___ DATA PROVIDED ___

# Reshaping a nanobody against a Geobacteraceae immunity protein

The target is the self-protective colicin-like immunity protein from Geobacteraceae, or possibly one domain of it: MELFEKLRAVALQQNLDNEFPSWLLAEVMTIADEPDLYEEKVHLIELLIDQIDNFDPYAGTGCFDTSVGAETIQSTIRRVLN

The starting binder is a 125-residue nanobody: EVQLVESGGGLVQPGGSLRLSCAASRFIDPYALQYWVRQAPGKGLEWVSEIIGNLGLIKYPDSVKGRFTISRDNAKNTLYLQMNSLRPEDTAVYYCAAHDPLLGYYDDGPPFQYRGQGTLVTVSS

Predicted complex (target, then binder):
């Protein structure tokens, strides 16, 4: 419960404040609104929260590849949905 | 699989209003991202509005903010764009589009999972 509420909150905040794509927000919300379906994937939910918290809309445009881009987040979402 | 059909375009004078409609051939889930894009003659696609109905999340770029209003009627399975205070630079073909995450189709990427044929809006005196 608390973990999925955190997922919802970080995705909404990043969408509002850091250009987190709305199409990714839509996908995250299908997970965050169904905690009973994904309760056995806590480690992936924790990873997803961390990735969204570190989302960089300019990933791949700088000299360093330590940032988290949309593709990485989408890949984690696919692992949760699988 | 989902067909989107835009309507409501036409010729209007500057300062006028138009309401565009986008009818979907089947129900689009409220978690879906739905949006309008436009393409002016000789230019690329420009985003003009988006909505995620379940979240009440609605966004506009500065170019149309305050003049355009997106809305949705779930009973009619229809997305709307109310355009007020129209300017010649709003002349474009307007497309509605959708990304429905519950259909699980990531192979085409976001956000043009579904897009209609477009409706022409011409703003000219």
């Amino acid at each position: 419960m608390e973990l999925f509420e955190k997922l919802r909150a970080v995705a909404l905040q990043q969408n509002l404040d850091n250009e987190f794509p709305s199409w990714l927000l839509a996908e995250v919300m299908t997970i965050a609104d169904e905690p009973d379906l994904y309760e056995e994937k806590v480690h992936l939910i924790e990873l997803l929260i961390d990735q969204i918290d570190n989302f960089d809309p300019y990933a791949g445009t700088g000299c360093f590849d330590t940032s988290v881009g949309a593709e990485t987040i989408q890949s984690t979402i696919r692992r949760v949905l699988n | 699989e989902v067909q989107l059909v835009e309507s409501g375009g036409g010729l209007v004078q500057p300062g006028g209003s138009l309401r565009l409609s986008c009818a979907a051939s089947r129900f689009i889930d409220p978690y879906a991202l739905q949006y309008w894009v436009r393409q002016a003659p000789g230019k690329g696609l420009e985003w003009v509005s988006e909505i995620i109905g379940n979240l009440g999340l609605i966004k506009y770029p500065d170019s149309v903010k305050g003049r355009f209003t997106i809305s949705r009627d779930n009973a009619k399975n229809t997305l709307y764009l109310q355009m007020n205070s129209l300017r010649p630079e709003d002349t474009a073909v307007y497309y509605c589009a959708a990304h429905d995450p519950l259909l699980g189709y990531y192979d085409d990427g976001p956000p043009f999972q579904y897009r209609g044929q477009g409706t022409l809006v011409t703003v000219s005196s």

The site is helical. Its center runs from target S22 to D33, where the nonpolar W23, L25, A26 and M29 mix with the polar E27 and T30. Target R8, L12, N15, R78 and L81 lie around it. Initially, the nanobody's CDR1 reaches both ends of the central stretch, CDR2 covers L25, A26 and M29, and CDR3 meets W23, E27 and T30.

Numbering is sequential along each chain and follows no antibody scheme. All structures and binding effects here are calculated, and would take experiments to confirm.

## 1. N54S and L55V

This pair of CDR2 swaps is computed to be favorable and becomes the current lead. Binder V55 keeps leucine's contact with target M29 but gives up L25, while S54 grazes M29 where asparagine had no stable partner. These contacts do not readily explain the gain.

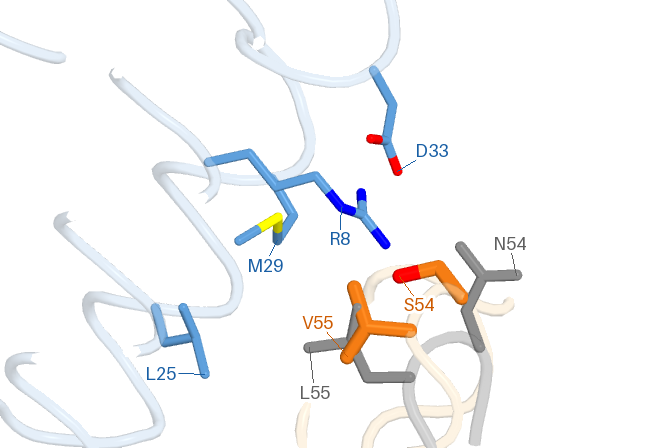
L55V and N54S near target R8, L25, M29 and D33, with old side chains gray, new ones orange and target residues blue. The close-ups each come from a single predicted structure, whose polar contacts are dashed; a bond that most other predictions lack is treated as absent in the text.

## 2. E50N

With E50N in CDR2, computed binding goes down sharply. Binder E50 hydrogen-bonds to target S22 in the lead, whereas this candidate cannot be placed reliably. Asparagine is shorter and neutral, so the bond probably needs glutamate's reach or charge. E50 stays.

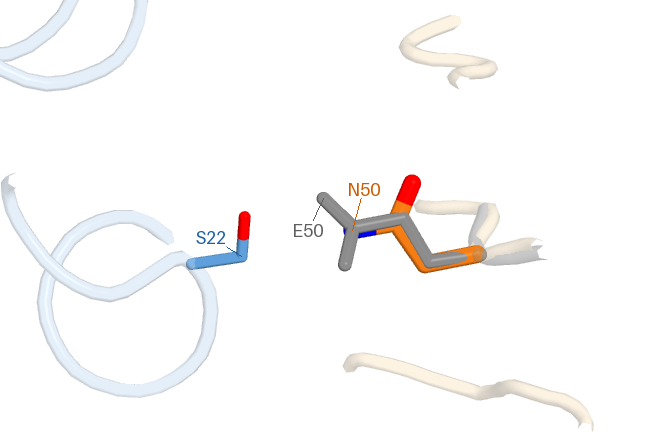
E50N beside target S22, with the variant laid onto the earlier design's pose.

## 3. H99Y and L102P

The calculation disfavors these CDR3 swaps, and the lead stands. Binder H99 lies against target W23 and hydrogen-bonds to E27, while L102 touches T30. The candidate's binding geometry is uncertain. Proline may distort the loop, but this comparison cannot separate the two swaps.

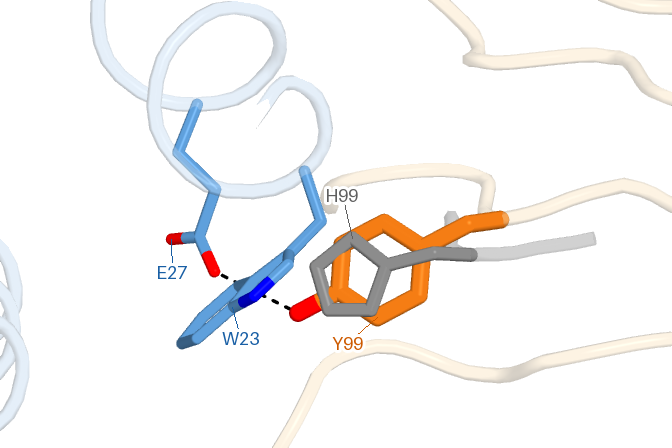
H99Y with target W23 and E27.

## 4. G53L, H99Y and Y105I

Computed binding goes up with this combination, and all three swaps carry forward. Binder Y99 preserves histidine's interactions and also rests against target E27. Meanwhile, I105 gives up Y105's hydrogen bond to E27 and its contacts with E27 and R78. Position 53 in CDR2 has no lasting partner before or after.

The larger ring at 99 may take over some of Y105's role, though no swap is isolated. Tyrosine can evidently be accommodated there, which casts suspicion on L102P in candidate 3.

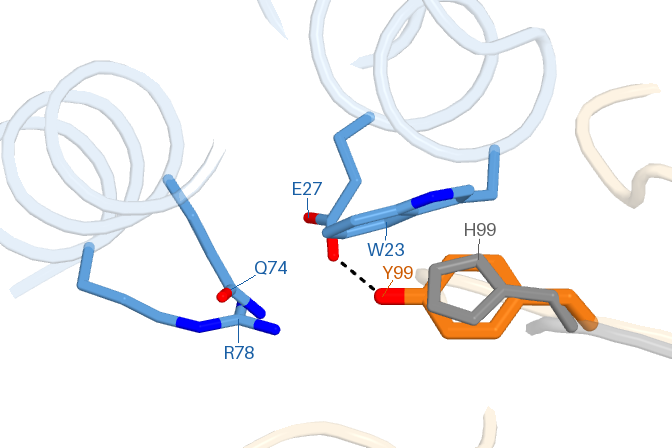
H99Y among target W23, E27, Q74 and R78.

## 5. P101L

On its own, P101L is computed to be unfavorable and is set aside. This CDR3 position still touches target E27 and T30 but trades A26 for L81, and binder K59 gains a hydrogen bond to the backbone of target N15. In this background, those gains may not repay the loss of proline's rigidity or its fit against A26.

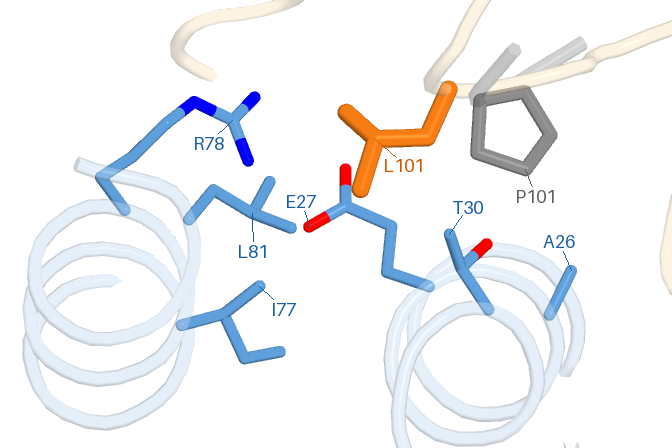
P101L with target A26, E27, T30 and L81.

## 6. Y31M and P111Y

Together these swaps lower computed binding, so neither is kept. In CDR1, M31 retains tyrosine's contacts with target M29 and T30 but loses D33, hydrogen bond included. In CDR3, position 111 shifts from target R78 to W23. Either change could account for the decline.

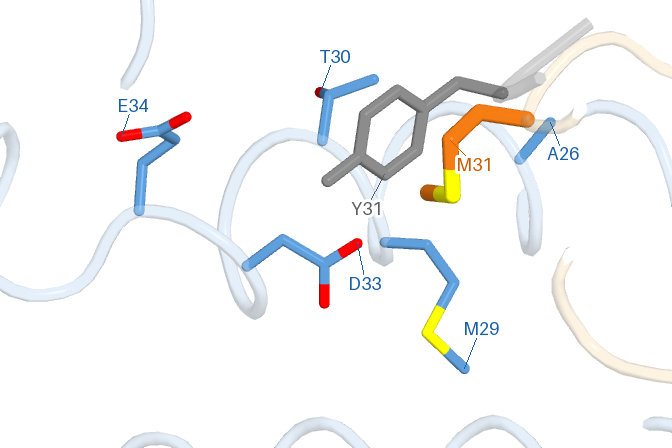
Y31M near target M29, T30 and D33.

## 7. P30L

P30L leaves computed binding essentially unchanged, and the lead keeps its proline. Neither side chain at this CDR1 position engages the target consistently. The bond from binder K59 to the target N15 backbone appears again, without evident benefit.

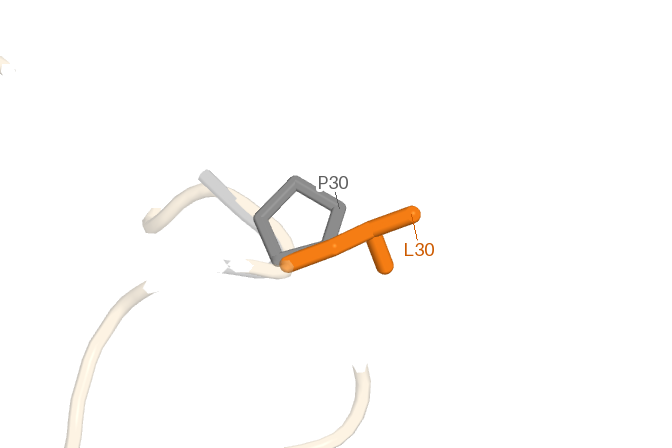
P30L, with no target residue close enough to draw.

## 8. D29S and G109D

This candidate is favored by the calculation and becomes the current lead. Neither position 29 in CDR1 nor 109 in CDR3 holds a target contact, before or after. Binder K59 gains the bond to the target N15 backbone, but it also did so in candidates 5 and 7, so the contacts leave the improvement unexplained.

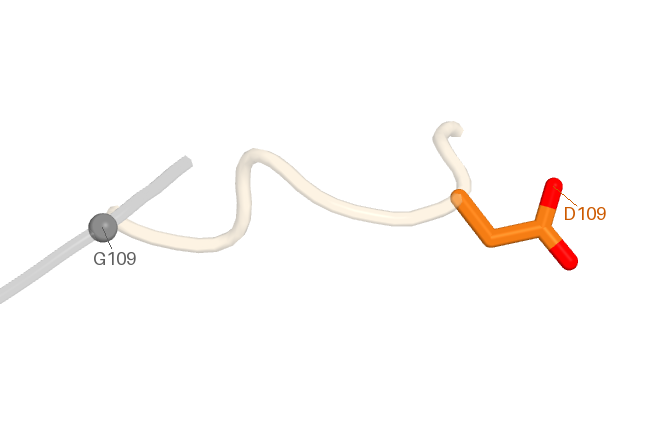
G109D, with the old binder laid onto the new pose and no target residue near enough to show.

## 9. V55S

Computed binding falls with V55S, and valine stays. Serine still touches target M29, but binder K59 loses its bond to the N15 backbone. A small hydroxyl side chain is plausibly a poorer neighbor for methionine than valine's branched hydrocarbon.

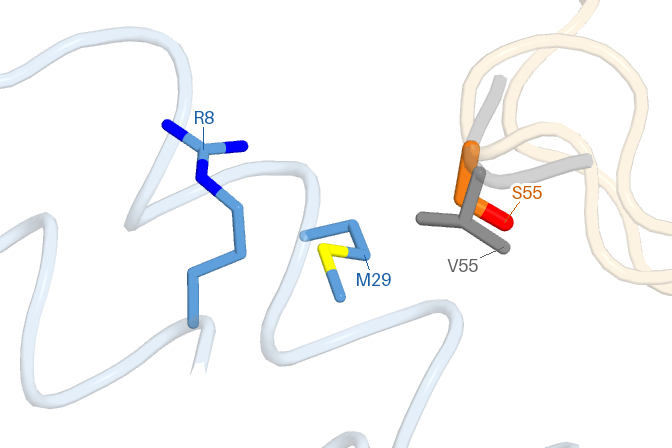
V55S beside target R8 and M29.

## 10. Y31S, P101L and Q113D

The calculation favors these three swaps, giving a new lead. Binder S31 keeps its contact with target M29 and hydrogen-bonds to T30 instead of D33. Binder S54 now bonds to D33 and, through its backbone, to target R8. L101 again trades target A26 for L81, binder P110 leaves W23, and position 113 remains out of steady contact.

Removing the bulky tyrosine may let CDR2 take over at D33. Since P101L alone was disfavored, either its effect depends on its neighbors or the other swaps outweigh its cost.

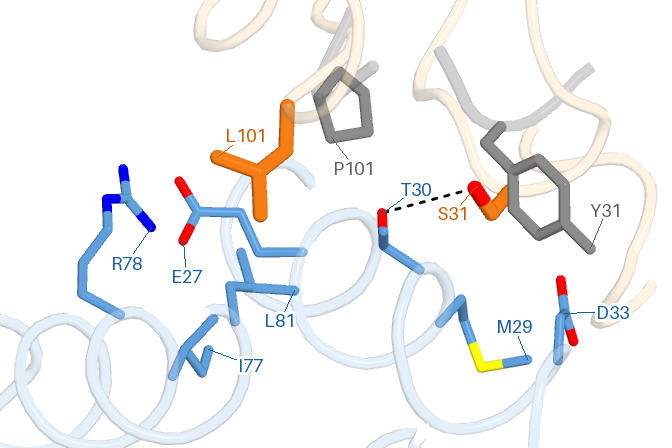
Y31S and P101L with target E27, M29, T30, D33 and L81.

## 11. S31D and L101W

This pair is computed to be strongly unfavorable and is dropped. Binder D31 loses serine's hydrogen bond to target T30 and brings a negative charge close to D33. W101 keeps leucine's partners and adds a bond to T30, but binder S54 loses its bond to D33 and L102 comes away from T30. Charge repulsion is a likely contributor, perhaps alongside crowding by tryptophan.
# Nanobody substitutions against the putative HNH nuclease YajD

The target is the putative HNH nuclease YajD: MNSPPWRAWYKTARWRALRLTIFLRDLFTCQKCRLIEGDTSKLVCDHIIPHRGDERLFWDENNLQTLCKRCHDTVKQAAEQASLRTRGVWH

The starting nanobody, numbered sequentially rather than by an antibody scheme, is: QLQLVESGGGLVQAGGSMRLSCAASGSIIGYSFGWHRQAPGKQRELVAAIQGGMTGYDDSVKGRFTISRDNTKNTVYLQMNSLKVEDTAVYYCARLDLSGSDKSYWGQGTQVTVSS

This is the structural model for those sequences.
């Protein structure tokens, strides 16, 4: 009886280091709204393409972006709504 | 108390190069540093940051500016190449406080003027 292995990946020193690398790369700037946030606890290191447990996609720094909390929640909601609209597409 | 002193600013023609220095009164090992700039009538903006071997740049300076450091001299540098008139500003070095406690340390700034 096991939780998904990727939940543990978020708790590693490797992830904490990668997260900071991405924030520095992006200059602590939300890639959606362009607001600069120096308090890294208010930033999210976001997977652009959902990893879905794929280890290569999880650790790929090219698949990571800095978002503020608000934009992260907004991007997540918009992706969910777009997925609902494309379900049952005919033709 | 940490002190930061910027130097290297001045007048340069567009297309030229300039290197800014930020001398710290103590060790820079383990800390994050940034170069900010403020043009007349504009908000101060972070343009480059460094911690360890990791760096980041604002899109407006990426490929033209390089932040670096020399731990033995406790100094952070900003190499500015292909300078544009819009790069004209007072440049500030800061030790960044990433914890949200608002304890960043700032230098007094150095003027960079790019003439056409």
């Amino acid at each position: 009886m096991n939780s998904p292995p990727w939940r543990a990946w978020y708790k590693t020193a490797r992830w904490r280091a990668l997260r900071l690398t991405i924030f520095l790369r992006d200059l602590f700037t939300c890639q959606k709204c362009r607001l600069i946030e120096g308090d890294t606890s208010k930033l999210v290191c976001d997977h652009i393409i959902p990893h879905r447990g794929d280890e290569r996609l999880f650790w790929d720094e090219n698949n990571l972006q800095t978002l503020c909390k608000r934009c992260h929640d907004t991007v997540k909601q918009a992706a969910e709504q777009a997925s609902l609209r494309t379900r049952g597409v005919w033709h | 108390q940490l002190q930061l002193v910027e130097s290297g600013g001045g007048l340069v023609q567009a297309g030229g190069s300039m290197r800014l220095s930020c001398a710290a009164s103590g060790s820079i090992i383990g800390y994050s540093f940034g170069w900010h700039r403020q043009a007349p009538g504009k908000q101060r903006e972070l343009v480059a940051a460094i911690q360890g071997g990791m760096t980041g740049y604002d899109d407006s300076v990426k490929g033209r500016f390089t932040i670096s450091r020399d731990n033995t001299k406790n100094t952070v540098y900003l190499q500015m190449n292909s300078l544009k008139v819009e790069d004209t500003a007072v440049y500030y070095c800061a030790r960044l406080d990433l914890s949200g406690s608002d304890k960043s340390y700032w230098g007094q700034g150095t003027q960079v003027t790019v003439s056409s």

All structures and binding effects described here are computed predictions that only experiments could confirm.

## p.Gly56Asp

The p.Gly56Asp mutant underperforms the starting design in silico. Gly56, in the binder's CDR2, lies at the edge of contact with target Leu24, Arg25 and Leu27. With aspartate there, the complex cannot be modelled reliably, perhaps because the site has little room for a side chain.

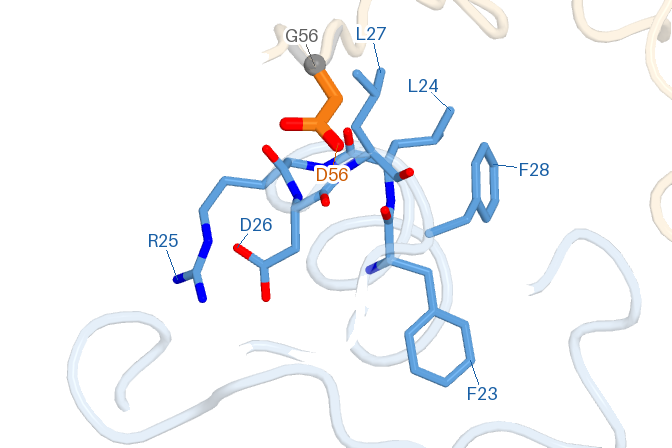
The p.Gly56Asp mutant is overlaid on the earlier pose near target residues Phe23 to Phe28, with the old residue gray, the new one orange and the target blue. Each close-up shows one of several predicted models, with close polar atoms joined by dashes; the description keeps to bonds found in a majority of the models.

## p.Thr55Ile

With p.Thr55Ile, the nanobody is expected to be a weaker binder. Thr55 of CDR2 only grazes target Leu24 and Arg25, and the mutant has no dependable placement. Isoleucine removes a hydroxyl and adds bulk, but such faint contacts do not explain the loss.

___

**WHAT TO DO**
Each line in the entries above, starting at the line with "The starting binder" and ending at the line with "Predicted complex (target, then", is to be printed exactly, and only those lines.

**RESPONSE AREA**
The starting binder is a 125-residue nanobody: EVQLVESGGGLVQPGGSLRLSCAASRFIDPYALQYWVRQAPGKGLEWVSEIIGNLGLIKYPDSVKGRFTISRDNAKNTLYLQMNSLRPEDTAVYYCAAHDPLLGYYDDGPPFQYRGQGTLVTVSS

Predicted complex (target, then binder):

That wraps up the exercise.